I didn’t enter Shark Tank just for the money. The money was important, of course, but there was more to it than that. Looking purely at money versus equity, Gil Oved’s offer wasn’t the best, but I knew that I wanted to work with Gil. Stepping into the room, my primary aim was to attract him to the business.
He wanted 50% equity for R400 000 of investment. I wanted to give away 25% for the same amount. We settled on 40% for R400 000 with an additional R3 million line of credit. It was more of the company than I initially wanted to give away, but I was okay with it, since I saw it as the cost of Gil’s involvement, which I knew would add bigger value to the business than just the cash injection.
Investment comes in many forms. I wanted Gil to invest in the business because I realised that investment isn’t purely about money. I didn’t just want him to invest his cash in Native Decor, I also wanted him to invest his time and energy. You can get money in different places. You can create a business that funds its own growth, for example, or you can get a loan from a bank.

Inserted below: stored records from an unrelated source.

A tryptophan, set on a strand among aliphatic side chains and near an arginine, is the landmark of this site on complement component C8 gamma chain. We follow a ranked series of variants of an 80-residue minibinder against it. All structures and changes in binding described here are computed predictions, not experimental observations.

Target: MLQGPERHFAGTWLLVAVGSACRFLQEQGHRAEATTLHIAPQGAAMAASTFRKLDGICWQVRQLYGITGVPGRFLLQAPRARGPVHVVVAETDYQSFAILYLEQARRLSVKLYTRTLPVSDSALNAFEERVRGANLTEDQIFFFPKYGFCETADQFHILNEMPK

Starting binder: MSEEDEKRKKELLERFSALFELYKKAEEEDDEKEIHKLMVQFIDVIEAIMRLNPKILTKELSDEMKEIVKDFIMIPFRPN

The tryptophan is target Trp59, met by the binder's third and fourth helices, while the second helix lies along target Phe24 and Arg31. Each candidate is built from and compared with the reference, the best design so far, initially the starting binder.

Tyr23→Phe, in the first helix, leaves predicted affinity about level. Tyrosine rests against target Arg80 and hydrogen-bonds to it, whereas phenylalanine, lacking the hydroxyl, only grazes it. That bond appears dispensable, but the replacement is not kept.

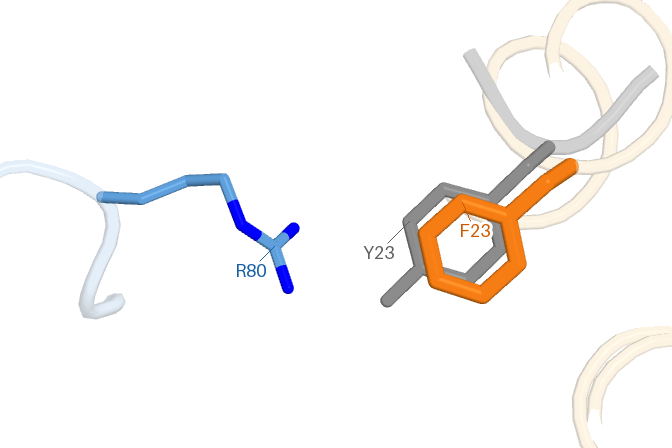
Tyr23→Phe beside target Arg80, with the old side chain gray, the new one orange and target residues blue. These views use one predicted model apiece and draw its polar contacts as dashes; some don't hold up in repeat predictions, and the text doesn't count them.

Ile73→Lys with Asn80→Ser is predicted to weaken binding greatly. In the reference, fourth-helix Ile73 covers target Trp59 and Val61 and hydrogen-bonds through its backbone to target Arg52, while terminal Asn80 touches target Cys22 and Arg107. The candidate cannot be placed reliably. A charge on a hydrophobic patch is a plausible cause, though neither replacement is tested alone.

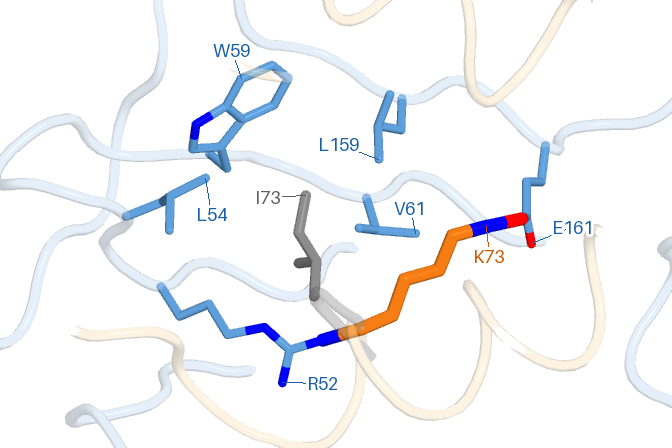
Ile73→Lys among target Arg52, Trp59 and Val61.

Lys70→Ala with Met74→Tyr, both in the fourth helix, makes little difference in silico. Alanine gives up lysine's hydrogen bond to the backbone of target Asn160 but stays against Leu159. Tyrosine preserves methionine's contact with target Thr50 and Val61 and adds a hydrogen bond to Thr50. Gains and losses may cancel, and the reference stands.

What an investor like Gil offers, however, is knowledge and access to a network. Money can help a lot with the growth of a business, but a great partner can help even more. By giving Gil 40% of the business, I’ve ensured that he has skin in game. He has a vested interest in seeing Native Decor succeed, and that’s worth more than any monetary investment.
True mentorship can be a game-changer if you’re running a young start-up. A great advantage that often comes with investment is mentorship from someone who knows the pitfalls of the entrepreneurial game. With a new business, it’s easy to be sidetracked or to chase an opportunity down a dead end.
Gil is visionary, and he has helped me focus on the long-term goals I have for Native Decor. He has also helped me to think big. As young entrepreneurs, I believe we often think too small. We don’t chase those audacious goals. Someone like Gil, who has seen huge success, can help you push things further and to dream bigger.
You need to dream big, but act small. It’s important to have big dreams for your business, but you should also chase those easy opportunities that can help you build traction. When I started, I wanted to try and get my products into large retail stores, but the fact of the matter was, as a start-up, I didn’t have a strong negotiating position.
There was a lot of bureaucracy to deal with. Gil advised me to focus on the ‘low-hanging fruit’ — those small gift stores that would be keen to carry my products. By doing this, I’m gaining traction and building a track record for the business. Also, I realised the importance of aligning myself with the right kind of stores. Perhaps being in a large retailer isn’t a good idea, since this is where you typically get cheap items produced overseas. Unless you’re purely competing on price, that’s probably not where you want to be.
Funding is great but it’s not all about the money. If that’s what you’re chasing you’re doing your start-up an injustice.